:: EXERCISE REQUIREMENTS ::
From the line with "Numbering is sequential" through the line with "## 1. Phe50Asn", inclusive, return each line of the data below exactly and leave the rest out.

:: DATA FOR THIS TASK

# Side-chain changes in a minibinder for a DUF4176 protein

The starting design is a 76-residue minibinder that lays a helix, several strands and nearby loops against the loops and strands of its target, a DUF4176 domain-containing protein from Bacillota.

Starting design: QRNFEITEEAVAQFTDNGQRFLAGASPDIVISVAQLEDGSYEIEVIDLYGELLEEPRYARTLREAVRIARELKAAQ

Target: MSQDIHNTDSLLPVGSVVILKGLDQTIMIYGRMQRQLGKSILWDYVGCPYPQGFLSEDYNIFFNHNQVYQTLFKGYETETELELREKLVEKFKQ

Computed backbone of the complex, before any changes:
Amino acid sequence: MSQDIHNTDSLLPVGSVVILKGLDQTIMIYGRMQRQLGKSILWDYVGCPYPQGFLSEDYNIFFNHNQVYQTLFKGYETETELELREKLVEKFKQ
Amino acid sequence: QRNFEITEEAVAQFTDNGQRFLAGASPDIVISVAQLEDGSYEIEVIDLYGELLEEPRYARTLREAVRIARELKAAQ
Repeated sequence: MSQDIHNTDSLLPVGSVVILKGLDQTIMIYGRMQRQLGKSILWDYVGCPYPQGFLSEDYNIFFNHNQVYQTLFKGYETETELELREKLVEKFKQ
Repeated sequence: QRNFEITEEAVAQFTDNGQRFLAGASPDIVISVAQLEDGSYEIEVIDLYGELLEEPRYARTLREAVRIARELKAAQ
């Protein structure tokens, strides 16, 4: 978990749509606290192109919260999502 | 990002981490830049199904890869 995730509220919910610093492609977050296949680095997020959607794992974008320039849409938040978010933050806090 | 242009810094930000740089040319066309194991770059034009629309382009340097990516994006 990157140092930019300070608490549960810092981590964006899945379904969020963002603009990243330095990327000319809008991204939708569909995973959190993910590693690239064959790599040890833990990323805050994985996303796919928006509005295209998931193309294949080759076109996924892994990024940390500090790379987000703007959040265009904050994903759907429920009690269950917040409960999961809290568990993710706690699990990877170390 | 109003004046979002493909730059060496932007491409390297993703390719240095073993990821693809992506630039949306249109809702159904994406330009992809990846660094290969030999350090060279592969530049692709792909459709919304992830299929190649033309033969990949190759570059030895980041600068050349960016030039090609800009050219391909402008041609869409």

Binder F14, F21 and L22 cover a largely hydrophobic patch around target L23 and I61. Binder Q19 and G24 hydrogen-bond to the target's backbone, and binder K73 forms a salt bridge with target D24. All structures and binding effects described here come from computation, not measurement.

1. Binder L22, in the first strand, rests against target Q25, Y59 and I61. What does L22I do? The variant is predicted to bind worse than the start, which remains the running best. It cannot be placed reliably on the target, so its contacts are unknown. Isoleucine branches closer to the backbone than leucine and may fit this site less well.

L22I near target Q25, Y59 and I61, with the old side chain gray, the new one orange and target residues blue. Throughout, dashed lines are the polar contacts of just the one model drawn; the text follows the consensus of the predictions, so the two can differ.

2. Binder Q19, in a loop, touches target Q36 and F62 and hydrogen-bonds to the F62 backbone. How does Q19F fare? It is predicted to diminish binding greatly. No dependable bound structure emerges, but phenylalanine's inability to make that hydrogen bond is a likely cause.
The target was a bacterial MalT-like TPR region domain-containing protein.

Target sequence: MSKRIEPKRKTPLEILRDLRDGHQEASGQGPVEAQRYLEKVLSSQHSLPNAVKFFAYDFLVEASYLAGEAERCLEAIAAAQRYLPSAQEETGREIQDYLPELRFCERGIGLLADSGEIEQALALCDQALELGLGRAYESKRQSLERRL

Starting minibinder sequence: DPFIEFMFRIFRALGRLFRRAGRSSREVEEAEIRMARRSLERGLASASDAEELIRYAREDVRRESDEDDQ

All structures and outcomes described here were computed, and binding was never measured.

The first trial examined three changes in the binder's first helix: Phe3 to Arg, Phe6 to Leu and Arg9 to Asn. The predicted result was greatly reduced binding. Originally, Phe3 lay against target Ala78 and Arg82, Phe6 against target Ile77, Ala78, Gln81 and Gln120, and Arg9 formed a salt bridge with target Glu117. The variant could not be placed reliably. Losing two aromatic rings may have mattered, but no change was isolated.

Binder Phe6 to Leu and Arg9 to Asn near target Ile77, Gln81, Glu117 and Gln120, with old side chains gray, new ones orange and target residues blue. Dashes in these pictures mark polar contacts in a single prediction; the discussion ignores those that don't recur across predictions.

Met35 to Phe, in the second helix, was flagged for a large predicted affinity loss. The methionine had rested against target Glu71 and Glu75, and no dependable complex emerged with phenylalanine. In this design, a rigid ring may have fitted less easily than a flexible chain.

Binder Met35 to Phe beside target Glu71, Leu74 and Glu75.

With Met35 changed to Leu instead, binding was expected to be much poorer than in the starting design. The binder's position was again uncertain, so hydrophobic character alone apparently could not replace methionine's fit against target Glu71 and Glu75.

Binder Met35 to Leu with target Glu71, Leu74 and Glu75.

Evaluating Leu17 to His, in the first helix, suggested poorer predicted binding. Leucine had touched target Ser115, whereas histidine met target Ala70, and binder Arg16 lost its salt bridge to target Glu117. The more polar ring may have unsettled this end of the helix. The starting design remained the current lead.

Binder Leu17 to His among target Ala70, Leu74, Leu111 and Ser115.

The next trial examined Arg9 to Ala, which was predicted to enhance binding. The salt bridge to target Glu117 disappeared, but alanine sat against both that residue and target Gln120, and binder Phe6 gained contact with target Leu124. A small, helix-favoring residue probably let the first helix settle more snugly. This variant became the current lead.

::::
:: DATA FOR THIS TASK

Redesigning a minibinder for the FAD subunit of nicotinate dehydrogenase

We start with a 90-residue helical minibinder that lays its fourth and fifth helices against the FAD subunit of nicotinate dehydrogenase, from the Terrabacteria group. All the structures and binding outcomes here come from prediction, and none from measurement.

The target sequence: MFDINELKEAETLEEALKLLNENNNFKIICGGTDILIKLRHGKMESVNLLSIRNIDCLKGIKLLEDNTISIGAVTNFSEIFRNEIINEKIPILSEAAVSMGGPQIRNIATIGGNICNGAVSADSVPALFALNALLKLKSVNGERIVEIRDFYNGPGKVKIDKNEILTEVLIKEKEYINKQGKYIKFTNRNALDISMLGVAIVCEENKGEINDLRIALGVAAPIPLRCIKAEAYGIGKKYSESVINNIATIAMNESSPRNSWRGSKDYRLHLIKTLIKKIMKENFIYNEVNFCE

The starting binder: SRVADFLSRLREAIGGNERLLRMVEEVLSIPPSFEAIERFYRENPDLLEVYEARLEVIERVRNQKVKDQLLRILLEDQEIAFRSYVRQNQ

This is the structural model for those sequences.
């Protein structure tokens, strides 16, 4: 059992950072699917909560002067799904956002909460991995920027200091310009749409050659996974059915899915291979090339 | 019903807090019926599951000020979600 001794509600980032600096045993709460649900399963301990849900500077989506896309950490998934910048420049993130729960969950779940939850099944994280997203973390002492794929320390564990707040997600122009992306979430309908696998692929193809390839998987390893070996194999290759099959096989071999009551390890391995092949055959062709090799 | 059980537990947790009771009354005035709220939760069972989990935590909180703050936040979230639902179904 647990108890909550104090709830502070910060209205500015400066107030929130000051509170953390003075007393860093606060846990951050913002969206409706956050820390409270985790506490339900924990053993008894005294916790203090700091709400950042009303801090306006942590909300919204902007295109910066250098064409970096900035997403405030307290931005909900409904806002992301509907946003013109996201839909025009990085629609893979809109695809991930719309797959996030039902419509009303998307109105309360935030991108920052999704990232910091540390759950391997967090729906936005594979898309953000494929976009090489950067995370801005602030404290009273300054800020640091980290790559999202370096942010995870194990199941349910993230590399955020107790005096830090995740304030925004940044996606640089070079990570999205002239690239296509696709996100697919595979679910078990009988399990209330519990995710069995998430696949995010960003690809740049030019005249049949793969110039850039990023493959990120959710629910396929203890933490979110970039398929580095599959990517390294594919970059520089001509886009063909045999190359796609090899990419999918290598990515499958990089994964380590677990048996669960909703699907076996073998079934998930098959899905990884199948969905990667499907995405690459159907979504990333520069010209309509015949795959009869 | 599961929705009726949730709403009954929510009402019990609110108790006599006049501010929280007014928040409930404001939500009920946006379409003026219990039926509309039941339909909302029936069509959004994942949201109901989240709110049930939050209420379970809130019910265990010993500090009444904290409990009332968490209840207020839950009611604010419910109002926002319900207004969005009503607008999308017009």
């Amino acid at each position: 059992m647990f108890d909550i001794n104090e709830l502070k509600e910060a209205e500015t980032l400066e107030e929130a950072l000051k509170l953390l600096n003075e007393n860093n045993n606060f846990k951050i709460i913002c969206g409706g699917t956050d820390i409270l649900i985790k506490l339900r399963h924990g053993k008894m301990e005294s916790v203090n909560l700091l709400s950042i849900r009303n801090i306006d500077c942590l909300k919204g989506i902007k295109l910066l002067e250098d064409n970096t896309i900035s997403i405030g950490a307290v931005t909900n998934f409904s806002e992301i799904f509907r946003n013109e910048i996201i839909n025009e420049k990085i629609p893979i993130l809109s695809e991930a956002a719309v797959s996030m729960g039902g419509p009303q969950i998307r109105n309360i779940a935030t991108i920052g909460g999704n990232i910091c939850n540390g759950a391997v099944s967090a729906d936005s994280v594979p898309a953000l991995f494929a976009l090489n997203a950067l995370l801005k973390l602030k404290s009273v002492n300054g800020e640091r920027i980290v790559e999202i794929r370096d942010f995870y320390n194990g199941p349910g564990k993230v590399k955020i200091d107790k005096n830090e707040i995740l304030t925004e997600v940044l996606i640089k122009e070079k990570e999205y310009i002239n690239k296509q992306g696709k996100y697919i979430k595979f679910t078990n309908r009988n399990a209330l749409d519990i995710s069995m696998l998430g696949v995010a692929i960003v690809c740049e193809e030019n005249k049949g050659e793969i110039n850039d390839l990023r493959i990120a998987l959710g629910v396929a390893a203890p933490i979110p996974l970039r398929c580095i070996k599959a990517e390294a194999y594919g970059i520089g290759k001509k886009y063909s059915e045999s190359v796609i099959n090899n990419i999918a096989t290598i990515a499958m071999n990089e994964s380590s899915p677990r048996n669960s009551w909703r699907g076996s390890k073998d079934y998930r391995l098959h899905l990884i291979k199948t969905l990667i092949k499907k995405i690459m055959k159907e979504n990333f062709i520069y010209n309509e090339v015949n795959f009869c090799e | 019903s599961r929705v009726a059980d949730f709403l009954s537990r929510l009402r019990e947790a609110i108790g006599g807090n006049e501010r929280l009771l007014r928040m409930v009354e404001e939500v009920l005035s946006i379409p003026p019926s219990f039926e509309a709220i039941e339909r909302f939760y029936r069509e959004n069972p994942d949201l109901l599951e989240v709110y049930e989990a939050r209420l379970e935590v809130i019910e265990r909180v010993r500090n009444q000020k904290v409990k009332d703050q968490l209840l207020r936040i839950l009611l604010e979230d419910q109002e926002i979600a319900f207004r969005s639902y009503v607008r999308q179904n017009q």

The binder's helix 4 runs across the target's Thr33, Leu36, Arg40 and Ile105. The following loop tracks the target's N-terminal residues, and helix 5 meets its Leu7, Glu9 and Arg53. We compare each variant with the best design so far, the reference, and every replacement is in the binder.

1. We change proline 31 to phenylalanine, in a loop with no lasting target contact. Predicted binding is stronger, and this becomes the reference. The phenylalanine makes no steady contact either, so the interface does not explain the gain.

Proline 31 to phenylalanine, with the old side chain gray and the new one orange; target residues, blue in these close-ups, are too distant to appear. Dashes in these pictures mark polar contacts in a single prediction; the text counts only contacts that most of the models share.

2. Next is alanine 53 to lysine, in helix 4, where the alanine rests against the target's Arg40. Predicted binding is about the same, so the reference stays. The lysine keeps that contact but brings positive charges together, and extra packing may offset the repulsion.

::::
:: DATA FOR THIS TASK

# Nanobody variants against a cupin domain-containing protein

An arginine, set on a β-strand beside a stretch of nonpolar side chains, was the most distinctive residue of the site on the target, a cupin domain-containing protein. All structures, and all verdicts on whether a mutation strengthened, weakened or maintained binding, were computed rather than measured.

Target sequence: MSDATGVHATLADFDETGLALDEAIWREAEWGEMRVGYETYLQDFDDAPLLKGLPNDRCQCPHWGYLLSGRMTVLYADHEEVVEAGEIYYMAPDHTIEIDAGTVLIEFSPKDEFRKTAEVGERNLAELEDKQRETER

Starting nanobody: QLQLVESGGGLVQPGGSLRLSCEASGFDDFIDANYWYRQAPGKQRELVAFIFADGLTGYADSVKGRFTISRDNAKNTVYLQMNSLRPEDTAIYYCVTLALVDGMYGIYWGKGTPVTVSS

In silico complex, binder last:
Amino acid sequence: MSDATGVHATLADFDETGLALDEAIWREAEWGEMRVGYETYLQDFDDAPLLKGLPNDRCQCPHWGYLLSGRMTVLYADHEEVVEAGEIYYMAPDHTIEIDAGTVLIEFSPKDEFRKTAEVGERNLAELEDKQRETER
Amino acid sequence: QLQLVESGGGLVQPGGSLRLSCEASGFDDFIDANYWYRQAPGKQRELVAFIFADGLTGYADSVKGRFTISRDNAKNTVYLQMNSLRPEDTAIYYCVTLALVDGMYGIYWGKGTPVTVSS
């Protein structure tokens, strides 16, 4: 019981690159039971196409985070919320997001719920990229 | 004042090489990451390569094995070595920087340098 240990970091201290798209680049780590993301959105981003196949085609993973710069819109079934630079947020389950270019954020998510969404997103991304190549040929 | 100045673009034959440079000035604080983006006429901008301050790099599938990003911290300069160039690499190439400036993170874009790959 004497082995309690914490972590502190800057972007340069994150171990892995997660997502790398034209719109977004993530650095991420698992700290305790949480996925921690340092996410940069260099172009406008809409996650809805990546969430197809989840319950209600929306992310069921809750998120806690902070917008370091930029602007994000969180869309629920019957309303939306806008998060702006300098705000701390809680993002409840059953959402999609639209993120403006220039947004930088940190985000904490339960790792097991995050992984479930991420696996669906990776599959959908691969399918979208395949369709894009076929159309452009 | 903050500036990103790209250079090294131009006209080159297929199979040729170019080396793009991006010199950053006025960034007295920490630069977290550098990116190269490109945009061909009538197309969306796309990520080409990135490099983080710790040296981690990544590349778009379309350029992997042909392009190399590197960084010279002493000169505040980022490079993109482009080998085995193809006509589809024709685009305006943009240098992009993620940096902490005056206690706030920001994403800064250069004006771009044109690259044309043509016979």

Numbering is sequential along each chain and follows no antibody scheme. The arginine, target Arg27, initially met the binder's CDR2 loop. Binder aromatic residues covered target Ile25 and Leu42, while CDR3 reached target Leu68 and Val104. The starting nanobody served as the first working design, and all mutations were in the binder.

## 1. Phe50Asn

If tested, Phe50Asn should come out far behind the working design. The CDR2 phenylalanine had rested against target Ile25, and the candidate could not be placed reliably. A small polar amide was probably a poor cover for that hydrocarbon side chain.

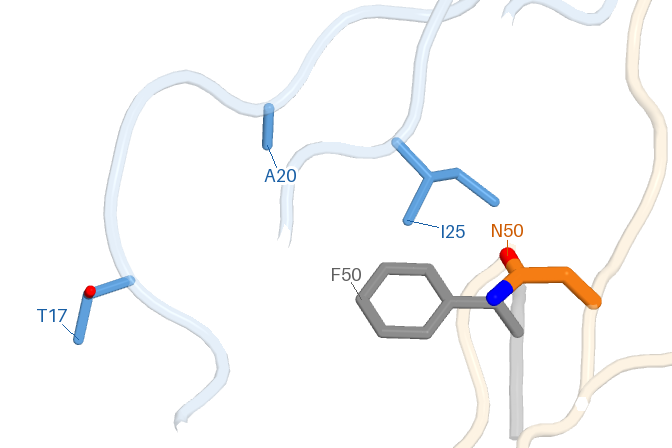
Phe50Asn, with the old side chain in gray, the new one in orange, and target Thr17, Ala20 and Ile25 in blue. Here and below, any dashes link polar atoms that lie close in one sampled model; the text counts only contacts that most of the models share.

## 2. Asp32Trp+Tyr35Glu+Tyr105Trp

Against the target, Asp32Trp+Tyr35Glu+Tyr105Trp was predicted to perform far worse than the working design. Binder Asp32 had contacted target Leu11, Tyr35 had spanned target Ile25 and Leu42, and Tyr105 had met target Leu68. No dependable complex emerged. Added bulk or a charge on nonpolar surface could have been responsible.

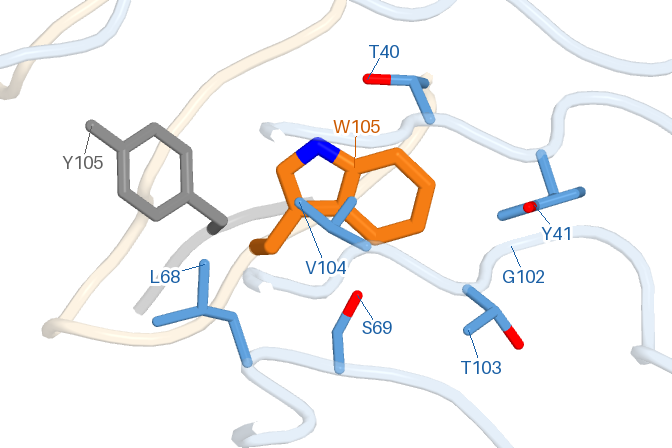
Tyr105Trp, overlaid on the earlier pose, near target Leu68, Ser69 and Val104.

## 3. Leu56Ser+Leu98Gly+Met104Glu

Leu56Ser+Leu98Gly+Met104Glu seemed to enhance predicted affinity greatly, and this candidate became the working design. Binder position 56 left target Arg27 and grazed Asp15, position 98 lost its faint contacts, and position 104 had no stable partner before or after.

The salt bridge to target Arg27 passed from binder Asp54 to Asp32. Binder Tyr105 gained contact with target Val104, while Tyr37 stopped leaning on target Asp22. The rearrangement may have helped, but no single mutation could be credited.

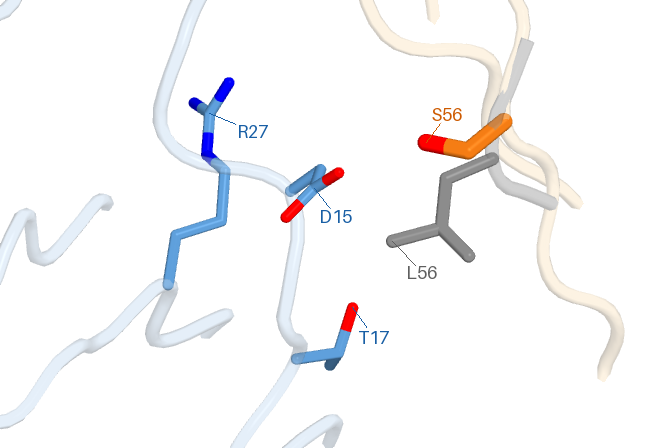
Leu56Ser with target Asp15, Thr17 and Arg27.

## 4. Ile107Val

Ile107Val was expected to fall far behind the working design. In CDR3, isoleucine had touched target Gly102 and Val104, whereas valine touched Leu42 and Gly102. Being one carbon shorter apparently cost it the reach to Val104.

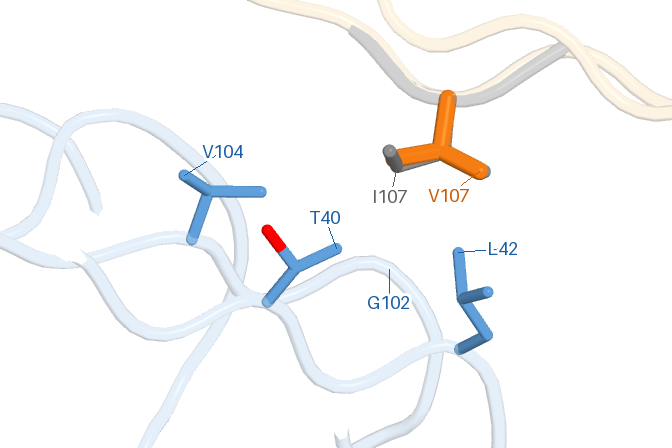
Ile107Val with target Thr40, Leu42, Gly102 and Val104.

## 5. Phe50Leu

::::

:: YOUR SOLUTION ::
Numbering is sequential along each chain and follows no antibody scheme. The arginine, target Arg27, initially met the binder's CDR2 loop. Binder aromatic residues covered target Ile25 and Leu42, while CDR3 reached target Leu68 and Val104. The starting nanobody served as the first working design, and all mutations were in the binder.

## 1. Phe50Asn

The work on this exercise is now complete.